» **Task item**:
Print the records again, matching each line exactly.

>>

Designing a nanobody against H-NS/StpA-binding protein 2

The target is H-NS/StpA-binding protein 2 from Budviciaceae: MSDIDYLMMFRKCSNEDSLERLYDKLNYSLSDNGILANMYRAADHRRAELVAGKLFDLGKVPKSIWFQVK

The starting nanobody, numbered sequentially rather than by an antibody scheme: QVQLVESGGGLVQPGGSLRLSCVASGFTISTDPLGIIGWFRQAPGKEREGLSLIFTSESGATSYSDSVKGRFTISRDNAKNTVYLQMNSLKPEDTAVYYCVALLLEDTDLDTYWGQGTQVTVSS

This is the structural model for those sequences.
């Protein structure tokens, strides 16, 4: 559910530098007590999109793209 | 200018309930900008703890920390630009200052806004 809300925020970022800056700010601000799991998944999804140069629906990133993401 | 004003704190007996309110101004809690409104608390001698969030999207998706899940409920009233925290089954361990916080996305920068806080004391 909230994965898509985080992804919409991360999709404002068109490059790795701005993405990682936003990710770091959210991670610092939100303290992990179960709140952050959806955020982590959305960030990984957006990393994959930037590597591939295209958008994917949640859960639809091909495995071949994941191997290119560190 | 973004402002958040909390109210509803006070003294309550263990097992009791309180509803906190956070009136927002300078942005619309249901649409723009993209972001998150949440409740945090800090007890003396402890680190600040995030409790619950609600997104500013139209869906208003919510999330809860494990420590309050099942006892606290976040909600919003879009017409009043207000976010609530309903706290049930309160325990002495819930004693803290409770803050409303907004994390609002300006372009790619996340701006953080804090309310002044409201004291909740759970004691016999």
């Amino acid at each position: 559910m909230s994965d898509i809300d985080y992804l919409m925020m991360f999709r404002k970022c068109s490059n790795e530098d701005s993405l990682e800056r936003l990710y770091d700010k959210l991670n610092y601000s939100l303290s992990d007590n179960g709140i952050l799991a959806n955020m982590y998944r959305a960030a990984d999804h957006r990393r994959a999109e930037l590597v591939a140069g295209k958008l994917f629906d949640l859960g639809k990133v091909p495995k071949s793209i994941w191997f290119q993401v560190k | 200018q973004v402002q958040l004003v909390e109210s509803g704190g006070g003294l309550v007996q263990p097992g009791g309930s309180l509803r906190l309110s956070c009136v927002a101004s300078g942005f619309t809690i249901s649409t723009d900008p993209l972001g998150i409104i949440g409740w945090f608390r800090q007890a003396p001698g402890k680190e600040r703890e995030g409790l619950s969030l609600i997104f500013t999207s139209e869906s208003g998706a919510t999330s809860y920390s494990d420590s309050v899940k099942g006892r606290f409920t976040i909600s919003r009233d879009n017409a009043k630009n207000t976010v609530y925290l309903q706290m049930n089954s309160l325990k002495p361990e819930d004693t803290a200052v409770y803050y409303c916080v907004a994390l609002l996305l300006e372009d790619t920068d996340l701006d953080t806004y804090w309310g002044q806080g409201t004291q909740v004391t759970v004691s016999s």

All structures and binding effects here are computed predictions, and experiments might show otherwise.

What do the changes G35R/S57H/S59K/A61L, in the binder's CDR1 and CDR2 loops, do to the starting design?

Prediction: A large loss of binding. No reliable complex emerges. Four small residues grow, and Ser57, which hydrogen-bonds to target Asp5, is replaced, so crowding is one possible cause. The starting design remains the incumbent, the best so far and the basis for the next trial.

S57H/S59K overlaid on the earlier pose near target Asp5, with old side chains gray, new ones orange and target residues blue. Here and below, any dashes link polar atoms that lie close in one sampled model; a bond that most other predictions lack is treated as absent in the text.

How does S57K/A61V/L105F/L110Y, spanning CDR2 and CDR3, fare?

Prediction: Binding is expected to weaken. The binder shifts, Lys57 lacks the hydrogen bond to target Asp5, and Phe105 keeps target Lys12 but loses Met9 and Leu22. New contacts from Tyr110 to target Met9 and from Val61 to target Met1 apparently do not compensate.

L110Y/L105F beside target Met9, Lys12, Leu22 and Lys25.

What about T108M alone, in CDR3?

<<

» **Exercise solution**:
Designing a nanobody against H-NS/StpA-binding protein 2

The target is H-NS/StpA-binding protein 2 from Budviciaceae: MSDIDYLMMFRKCSNEDSLERLYDKLNYSLSDNGILANMYRAADHRRAELVAGKLFDLGKVPKSIWFQVK

The starting nanobody, numbered sequentially rather than by an antibody scheme: QVQLVESGGGLVQPGGSLRLSCVASGFTISTDPLGIIGWFRQAPGKEREGLSLIFTSESGATSYSDSVKGRFTISRDNAKNTVYLQMNSLKPEDTAVYYCVALLLEDTDLDTYWGQGTQVTVSS

This is the structural model for those sequences.
């Protein structure tokens, strides 16, 4: 559910530098007590999109793209 | 200018309930900008703890920390630009200052806004 809300925020970022800056700010601000799991998944999804140069629906990133993401 | 004003704190007996309110101004809690409104608390001698969030999207998706899940409920009233925290089954361990916080996305920068806080004391 909230994965898509985080992804919409991360999709404002068109490059790795701005993405990682936003990710770091959210991670610092939100303290992990179960709140952050959806955020982590959305960030990984957006990393994959930037590597591939295209958008994917949640859960639809091909495995071949994941191997290119560190 | 973004402002958040909390109210509803006070003294309550263990097992009791309180509803906190956070009136927002300078942005619309249901649409723009993209972001998150949440409740945090800090007890003396402890680190600040995030409790619950609600997104500013139209869906208003919510999330809860494990420590309050099942006892606290976040909600919003879009017409009043207000976010609530309903706290049930309160325990002495819930004693803290409770803050409303907004994390609002300006372009790619996340701006953080804090309310002044409201004291909740759970004691016999």
């Amino acid at each position: 559910m909230s994965d898509i809300d985080y992804l919409m925020m991360f999709r404002k970022c068109s490059n790795e530098d701005s993405l990682e800056r936003l990710y770091d700010k959210l991670n610092y601000s939100l303290s992990d007590n179960g709140i952050l799991a959806n955020m982590y998944r959305a960030a990984d999804h957006r990393r994959a999109e930037l590597v591939a140069g295209k958008l994917f629906d949640l859960g639809k990133v091909p495995k071949s793209i994941w191997f290119q993401v560190k | 200018q973004v402002q958040l004003v909390e109210s509803g704190g006070g003294l309550v007996q263990p097992g009791g309930s309180l509803r906190l309110s956070c009136v927002a101004s300078g942005f619309t809690i249901s649409t723009d900008p993209l972001g998150i409104i949440g409740w945090f608390r800090q007890a003396p001698g402890k680190e600040r703890e995030g409790l619950s969030l609600i997104f500013t999207s139209e869906s208003g998706a919510t999330s809860y920390s494990d420590s309050v899940k099942g006892r606290f409920t976040i909600s919003r009233d879009n017409a009043k630009n207000t976010v609530y925290l309903q706290m049930n089954s309160l325990k002495p361990e819930d004693t803290a200052v409770y803050y409303c916080v907004a994390l609002l996305l300006e372009d790619t920068d996340l701006d953080t806004y804090w309310g002044q806080g409201t004291q909740v004391t759970v004691s016999s």

All structures and binding effects here are computed predictions, and experiments might show otherwise.

What do the changes G35R/S57H/S59K/A61L, in the binder's CDR1 and CDR2 loops, do to the starting design?

Prediction: A large loss of binding. No reliable complex emerges. Four small residues grow, and Ser57, which hydrogen-bonds to target Asp5, is replaced, so crowding is one possible cause. The starting design remains the incumbent, the best so far and the basis for the next trial.

S57H/S59K overlaid on the earlier pose near target Asp5, with old side chains gray, new ones orange and target residues blue. Here and below, any dashes link polar atoms that lie close in one sampled model; a bond that most other predictions lack is treated as absent in the text.

How does S57K/A61V/L105F/L110Y, spanning CDR2 and CDR3, fare?

Prediction: Binding is expected to weaken. The binder shifts, Lys57 lacks the hydrogen bond to target Asp5, and Phe105 keeps target Lys12 but loses Met9 and Leu22. New contacts from Tyr110 to target Met9 and from Val61 to target Met1 apparently do not compensate.

L110Y/L105F beside target Met9, Lys12, Leu22 and Lys25.

What about T108M alone, in CDR3?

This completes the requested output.